Work item:
Across all the entries below, how many lines contain the string "lies"? The number by itself is the answer.

Records from a data source
<<<<
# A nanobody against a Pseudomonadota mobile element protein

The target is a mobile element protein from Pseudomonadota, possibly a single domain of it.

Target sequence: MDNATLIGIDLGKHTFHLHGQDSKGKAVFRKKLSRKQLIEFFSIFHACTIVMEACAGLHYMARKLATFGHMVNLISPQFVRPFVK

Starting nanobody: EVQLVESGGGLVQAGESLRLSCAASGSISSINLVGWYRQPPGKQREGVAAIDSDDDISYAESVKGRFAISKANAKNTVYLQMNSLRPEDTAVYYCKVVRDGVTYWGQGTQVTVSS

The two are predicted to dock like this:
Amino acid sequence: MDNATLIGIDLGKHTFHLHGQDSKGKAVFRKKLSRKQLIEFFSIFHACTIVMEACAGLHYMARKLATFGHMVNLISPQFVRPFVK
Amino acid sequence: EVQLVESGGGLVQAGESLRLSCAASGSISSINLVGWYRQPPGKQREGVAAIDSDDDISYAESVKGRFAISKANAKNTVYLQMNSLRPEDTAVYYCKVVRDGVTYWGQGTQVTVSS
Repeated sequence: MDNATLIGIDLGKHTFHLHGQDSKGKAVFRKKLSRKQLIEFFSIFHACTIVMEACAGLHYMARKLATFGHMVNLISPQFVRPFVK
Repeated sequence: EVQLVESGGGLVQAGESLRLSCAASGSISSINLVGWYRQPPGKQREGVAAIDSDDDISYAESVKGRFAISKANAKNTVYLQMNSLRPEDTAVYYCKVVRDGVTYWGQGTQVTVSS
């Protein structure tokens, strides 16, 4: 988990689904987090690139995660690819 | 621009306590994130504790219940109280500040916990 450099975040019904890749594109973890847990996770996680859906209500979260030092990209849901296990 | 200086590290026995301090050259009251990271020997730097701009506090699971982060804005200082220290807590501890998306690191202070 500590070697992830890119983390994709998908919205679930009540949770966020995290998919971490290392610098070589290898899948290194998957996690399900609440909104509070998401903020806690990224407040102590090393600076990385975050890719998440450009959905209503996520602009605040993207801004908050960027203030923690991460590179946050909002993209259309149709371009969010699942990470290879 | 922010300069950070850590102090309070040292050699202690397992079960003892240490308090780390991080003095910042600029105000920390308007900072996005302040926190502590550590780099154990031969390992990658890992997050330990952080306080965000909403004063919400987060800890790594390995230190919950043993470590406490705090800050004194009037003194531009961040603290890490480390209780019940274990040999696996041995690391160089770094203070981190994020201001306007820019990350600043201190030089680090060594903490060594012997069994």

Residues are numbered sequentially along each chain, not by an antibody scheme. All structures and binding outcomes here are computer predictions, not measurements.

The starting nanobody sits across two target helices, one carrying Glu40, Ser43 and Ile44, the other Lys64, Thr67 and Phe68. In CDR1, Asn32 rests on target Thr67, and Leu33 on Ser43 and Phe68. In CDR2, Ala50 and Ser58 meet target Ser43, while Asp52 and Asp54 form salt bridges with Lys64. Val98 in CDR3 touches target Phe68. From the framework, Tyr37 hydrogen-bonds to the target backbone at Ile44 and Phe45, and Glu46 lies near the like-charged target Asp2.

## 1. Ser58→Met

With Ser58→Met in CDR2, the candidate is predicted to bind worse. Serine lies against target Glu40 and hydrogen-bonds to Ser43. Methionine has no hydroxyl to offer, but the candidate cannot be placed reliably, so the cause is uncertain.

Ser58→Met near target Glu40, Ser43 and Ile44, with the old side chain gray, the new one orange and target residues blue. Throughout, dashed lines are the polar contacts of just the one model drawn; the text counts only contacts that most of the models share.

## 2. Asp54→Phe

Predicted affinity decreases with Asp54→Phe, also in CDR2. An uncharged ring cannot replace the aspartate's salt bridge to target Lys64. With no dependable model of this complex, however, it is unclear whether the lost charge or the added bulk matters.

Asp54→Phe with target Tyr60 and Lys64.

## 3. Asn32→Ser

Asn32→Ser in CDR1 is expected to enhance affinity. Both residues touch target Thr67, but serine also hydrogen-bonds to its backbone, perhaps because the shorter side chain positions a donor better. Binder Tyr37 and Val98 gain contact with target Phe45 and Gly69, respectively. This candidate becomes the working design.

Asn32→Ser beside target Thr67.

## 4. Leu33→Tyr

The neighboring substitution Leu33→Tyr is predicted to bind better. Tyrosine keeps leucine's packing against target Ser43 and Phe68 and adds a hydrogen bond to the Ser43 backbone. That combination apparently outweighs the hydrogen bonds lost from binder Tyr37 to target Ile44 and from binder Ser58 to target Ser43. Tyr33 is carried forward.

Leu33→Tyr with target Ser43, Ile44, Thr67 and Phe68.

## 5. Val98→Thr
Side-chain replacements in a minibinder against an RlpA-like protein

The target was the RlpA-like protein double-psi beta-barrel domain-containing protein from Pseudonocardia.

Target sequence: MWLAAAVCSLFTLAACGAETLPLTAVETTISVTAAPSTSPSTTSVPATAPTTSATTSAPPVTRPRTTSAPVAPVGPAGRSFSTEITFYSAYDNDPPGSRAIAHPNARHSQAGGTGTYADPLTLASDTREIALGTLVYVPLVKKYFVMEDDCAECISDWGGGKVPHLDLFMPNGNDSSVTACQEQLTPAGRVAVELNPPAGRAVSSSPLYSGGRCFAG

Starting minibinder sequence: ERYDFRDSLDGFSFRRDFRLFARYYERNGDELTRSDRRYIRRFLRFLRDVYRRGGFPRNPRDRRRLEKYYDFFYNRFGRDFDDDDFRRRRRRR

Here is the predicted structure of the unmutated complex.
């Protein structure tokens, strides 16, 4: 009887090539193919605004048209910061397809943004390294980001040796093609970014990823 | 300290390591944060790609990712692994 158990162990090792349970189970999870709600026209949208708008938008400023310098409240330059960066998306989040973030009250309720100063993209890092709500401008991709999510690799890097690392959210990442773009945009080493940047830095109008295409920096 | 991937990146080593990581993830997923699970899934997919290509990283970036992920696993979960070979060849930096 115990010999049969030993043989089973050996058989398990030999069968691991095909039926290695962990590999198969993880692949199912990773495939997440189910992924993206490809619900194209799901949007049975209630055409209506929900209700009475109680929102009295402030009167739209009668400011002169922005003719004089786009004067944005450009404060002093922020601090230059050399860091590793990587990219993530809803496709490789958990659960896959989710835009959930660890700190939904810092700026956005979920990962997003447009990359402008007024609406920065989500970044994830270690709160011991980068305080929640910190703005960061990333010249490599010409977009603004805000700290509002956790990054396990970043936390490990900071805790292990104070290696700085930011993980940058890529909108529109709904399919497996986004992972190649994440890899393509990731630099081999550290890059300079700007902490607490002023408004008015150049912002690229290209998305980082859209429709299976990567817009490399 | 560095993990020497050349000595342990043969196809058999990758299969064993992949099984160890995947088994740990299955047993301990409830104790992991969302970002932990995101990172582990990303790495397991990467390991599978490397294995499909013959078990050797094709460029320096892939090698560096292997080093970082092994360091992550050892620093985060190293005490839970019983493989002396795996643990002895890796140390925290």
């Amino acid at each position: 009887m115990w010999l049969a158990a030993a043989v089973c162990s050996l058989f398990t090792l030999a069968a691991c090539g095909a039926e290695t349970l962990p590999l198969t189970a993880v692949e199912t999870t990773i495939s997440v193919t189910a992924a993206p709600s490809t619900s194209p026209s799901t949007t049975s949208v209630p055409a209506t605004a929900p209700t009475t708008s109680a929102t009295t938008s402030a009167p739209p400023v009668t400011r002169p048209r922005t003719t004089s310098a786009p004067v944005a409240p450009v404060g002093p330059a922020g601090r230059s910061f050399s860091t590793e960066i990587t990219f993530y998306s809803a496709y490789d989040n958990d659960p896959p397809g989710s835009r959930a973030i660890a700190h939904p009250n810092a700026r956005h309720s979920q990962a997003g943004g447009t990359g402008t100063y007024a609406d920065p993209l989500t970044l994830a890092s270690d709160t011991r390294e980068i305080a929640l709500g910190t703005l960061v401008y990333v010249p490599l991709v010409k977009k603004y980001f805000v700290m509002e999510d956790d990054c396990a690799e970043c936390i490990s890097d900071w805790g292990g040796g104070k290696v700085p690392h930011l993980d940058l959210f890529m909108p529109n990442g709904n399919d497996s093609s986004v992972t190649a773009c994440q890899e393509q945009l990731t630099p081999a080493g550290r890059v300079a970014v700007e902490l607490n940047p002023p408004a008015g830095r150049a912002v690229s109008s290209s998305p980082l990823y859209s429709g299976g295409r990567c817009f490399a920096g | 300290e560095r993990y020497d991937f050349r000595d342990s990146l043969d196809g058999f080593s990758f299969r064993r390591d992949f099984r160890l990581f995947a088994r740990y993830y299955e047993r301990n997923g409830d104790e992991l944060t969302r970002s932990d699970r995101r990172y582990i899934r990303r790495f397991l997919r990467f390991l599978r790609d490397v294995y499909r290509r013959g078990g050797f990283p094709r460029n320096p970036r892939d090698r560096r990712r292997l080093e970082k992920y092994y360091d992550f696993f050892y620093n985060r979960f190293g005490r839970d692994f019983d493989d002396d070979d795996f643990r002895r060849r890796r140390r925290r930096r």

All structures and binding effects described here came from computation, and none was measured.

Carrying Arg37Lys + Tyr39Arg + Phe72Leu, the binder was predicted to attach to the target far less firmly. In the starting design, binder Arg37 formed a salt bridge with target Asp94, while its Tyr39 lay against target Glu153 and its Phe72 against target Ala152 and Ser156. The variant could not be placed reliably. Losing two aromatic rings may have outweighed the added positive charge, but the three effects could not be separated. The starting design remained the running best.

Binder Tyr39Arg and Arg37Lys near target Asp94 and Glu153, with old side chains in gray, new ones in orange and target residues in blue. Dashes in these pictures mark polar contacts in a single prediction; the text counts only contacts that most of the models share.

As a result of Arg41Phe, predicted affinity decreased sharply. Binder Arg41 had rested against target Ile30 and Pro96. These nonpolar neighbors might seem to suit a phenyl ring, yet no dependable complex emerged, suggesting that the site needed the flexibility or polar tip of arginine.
>>>>
Response below:
2